Convened to examine the causes of civil unrest in black communities, the presidential commission issued a 1968 report with a stark conclusion: America was moving toward two societies, “one black, one white — separate and unequal.”
In some cases, African Americans are worse off today than they were before the civil rights movement culminated in laws barring housing and voter discrimination, as well as racial segregation.
- 7.5 percent of African Americans were unemployed in 2017, compared with 6.7 percent in 1968 — still roughly twice the white unemployment rate.
- The rate of homeownership, one of the most important ways for working- and middle-class families to build wealth, has remained virtually unchanged for African Americans in the past 50 years. Black homeownership remains just over 40 percent, trailing 30 points behind the rate for whites, who have seen modest gains during that time.
- The share of incarcerated African Americans has nearly tripled between 1968 and 2016 — one of the largest and most depressing developments in the past 50 years, especially for black men, researchers said. African Americans are 6.4 times as likely than whites to be jailed or imprisoned, compared with 5.4 times as likely in 1968.
“We have not seen progress because we still have not addressed the issue of racial inequality in this country,” said John Schmitt, an economist and vice president of the Economic Policy Institute, citing the racial wealth gap and continuing racial discrimination in the labor and housing markets. “One of the key issues is the disadvantages so many African Americans face, right from the very beginning as children.”
The wealth gap between white and black Americans has more than tripled in the past 50 years, according to Federal Reserve data. The typical black family had zero wealth in 1968. Today the median net worth of white families — $171,000 — is 10 times that of black families.
The wealth black families have accumulated is negligible when it comes to the amount of money needed to meet basic needs during retirement, pay for children’s college education, put a down payment on a house, or cope with a job loss or medical crisis, Schmitt said.
Bolster black banks — and in the process, uplift a community that has been systematically marginalized for generations
The lack of economic progress is especially startling, given that black educational attainment has improved significantly in the past five decades, Schmitt said.
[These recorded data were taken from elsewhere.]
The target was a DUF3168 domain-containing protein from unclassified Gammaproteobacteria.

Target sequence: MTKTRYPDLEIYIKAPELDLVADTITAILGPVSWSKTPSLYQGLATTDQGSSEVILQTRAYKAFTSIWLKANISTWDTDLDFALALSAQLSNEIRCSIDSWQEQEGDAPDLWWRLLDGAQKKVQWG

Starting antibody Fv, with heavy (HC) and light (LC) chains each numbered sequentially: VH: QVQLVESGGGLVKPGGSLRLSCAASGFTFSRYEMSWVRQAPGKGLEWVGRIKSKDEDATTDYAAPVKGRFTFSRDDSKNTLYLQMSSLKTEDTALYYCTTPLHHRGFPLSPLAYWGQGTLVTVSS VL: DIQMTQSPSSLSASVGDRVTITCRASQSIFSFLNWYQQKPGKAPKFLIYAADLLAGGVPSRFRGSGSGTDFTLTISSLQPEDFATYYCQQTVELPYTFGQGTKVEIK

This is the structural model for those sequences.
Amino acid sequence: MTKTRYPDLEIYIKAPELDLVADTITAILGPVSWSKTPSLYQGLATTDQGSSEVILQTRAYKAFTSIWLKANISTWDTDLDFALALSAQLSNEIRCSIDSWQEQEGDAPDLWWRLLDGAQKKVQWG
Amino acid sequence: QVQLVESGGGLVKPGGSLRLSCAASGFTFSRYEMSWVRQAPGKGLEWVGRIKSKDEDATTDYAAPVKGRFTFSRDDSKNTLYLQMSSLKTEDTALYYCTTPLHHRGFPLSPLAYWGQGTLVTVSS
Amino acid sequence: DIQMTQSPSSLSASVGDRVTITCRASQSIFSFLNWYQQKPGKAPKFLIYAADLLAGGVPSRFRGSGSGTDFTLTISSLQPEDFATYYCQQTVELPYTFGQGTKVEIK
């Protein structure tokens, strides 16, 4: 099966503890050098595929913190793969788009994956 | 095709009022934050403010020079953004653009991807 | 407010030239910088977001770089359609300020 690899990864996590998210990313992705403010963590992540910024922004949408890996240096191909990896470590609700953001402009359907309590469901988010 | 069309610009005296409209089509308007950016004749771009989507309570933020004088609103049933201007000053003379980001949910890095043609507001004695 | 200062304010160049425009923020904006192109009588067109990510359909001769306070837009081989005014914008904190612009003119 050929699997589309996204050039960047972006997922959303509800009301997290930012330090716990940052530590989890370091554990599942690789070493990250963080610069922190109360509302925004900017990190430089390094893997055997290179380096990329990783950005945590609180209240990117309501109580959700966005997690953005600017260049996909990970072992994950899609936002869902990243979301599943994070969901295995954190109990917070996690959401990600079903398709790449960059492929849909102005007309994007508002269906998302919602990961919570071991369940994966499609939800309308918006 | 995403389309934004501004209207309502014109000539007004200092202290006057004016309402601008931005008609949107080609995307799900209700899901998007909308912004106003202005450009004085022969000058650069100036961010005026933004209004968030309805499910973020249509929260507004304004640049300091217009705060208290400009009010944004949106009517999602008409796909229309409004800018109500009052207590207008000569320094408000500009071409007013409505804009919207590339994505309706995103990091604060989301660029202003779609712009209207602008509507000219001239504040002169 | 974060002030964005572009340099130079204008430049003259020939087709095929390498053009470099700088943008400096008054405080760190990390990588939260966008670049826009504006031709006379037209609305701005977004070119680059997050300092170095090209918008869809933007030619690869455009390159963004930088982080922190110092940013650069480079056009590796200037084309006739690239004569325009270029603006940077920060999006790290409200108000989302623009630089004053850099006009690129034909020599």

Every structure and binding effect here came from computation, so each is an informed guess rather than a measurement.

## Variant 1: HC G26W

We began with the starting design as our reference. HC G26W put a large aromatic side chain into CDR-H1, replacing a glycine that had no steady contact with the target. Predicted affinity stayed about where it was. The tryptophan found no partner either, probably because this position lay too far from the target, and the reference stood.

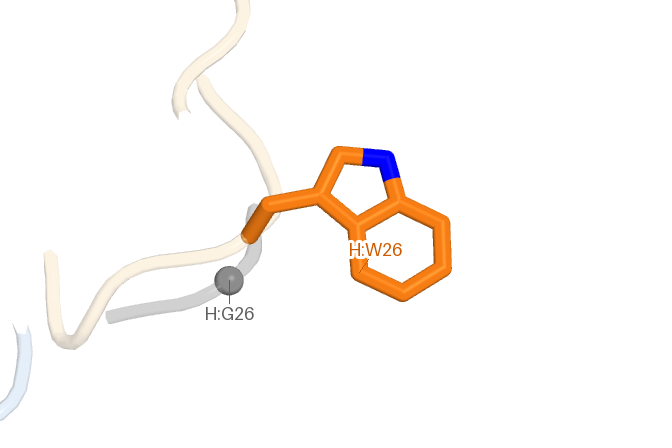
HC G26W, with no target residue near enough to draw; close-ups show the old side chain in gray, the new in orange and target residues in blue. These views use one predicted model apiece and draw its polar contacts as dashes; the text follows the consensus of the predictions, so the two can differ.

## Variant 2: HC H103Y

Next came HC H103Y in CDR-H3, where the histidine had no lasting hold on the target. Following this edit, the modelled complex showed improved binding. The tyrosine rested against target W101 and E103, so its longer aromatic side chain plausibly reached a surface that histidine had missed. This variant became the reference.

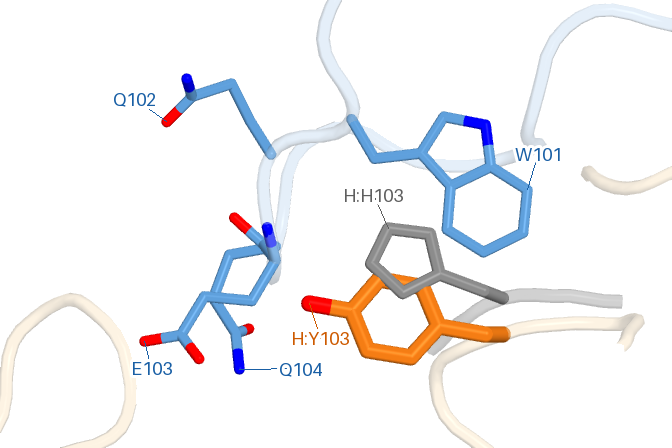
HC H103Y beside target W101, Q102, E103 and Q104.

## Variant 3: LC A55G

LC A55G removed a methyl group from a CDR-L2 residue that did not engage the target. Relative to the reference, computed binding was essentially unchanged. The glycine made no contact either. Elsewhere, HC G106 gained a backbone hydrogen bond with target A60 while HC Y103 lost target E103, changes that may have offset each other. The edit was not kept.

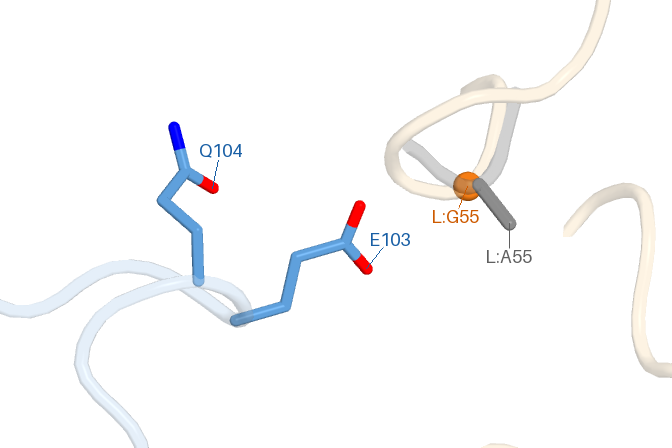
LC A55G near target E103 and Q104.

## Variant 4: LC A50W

African Americans are almost as likely as whites to have completed high school. In 1968, 54 percent of blacks graduated from high school, compared with 75 percent of whites. Today, more than 90 percent of African Americans have a high school diploma, 3.3 percentage points shy of the high school completion rate for whites.
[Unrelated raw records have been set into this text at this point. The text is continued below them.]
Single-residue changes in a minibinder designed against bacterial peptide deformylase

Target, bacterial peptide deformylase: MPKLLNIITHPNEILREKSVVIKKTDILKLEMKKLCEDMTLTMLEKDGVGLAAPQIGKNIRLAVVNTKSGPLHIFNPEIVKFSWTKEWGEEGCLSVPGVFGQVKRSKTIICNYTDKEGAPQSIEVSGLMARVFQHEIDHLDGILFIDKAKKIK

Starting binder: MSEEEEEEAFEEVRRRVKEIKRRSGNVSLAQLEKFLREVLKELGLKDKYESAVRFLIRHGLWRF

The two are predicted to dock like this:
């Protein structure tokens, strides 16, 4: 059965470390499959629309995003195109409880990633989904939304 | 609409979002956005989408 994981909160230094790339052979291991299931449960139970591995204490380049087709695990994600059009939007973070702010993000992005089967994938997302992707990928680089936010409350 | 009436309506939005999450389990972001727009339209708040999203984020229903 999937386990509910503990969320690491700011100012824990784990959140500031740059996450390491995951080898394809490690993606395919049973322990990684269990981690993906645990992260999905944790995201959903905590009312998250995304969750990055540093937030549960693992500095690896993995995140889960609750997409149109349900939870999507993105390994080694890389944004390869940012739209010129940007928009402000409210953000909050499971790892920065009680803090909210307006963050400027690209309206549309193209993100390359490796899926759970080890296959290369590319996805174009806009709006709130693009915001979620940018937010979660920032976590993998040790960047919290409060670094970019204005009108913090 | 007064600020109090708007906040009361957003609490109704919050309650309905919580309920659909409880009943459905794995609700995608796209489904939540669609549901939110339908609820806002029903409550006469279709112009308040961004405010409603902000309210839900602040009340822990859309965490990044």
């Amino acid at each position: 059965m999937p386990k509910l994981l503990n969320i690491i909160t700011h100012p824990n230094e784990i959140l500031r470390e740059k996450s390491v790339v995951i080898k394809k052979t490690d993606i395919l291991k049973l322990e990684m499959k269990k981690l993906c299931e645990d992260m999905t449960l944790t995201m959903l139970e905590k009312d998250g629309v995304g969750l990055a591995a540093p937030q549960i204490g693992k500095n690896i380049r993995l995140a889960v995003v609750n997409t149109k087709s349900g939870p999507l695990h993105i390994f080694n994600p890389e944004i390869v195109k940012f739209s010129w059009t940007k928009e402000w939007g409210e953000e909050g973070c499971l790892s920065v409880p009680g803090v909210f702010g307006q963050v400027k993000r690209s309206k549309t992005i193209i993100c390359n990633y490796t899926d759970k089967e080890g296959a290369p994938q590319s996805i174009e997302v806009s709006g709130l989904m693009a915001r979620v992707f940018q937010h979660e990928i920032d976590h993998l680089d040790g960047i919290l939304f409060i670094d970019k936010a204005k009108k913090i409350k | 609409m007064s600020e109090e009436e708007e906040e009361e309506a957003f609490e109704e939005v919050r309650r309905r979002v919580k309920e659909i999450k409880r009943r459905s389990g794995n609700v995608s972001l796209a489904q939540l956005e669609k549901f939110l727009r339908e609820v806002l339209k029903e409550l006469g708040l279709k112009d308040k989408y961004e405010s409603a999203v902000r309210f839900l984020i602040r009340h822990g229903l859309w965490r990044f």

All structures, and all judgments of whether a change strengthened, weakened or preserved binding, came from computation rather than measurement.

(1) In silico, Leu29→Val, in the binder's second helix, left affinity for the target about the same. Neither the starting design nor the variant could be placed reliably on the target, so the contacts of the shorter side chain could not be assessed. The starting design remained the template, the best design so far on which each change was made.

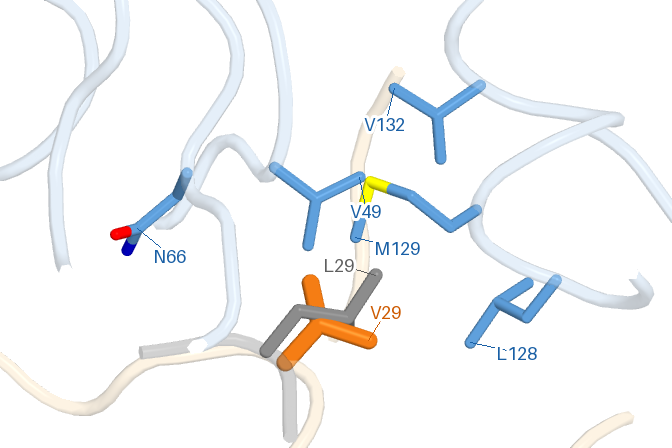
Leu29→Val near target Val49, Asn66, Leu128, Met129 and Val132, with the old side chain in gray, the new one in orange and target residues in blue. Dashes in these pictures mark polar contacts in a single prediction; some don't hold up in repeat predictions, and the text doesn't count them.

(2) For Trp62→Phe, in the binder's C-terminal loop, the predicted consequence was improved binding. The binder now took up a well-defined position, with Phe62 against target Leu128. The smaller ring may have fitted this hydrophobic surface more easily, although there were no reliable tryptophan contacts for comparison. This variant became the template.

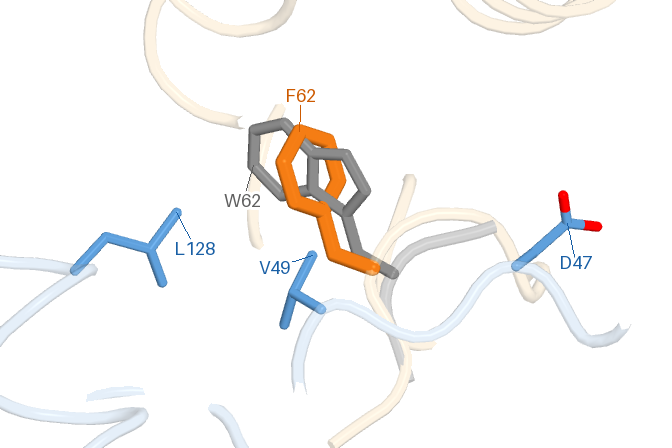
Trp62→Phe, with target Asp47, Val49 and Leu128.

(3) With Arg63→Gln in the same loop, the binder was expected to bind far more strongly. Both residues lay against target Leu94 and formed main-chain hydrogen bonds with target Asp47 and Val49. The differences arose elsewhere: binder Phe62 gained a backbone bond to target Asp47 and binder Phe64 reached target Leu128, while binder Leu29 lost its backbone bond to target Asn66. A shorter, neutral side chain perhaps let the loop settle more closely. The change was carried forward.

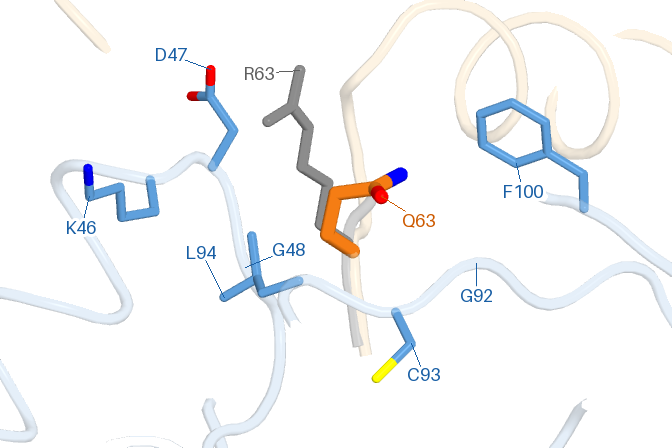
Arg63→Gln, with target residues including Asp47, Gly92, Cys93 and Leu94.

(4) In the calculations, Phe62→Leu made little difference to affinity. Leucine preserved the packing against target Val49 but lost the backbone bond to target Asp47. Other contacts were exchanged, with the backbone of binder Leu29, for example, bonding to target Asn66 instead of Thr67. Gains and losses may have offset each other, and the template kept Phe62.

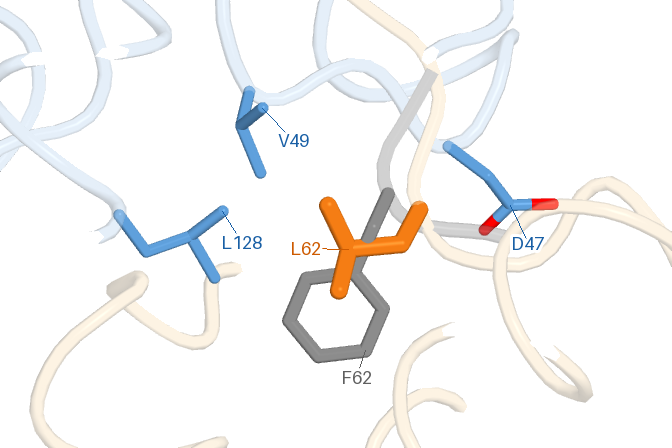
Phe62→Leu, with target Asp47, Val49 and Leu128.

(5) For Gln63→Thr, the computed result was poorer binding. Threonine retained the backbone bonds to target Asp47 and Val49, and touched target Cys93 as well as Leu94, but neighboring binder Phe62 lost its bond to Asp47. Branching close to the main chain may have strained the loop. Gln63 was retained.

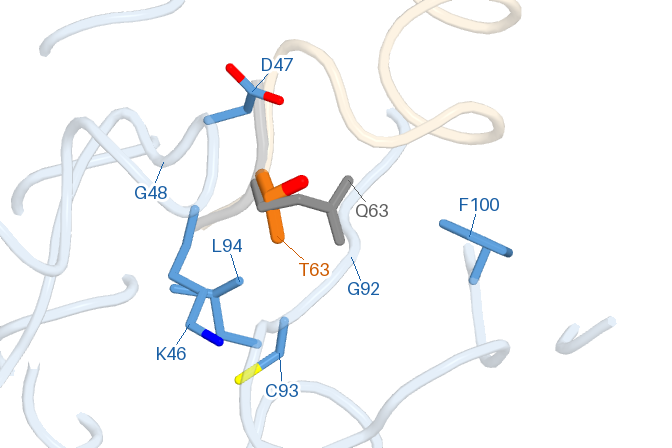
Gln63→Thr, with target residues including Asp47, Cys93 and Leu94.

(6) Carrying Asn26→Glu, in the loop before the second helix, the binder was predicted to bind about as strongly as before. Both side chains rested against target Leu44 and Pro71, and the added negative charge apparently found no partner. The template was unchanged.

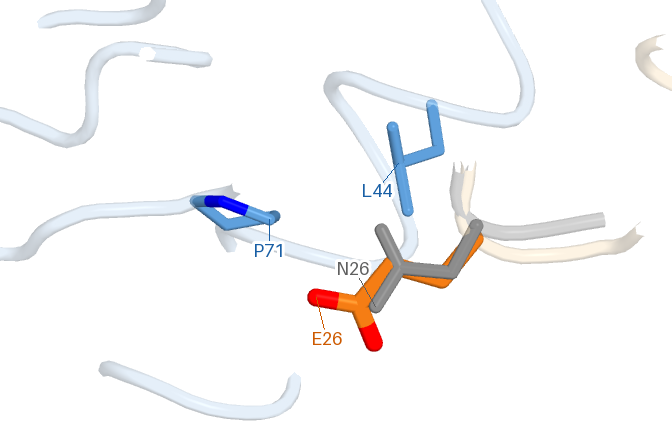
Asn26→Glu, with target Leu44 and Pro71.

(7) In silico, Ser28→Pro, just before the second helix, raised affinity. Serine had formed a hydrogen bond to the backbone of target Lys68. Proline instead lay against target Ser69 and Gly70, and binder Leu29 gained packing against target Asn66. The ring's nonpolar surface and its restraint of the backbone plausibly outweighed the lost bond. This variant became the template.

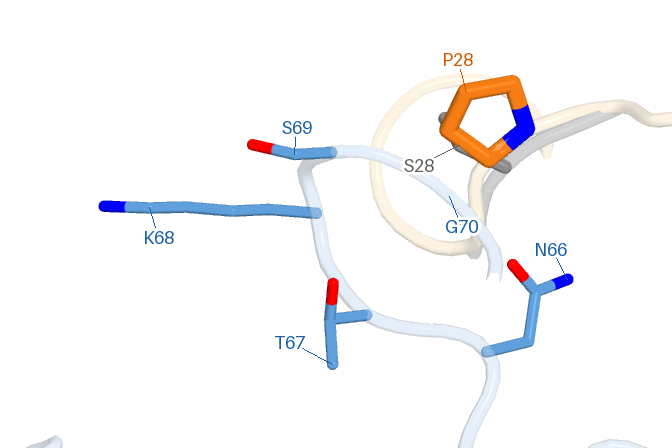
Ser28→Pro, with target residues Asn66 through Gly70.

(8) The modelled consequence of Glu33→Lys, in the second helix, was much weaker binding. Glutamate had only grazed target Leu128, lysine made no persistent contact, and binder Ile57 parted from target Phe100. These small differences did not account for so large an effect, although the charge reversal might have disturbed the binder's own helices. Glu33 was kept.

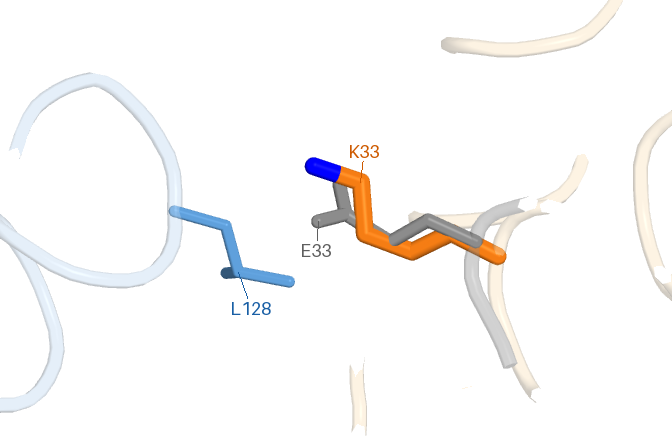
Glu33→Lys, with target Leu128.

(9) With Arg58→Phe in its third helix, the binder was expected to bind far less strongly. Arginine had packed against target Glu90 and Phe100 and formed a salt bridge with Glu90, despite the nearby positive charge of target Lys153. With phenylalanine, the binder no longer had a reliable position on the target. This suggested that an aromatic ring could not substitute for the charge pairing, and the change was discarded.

The share of young African Americans with a college degree has more than doubled, to 23 percent, since 1968, although blacks are still half as likely as whites to have completed college.
Yet the hourly wage of a typical black worker grew by just 0.6 percent a year since 1968. African Americans make 82.5 cents of every dollar earned by the typical white worker, the report said. And the typical black household earns 61.6 percent of the annual income of white households, with black college graduates continuing to make less than white college graduates.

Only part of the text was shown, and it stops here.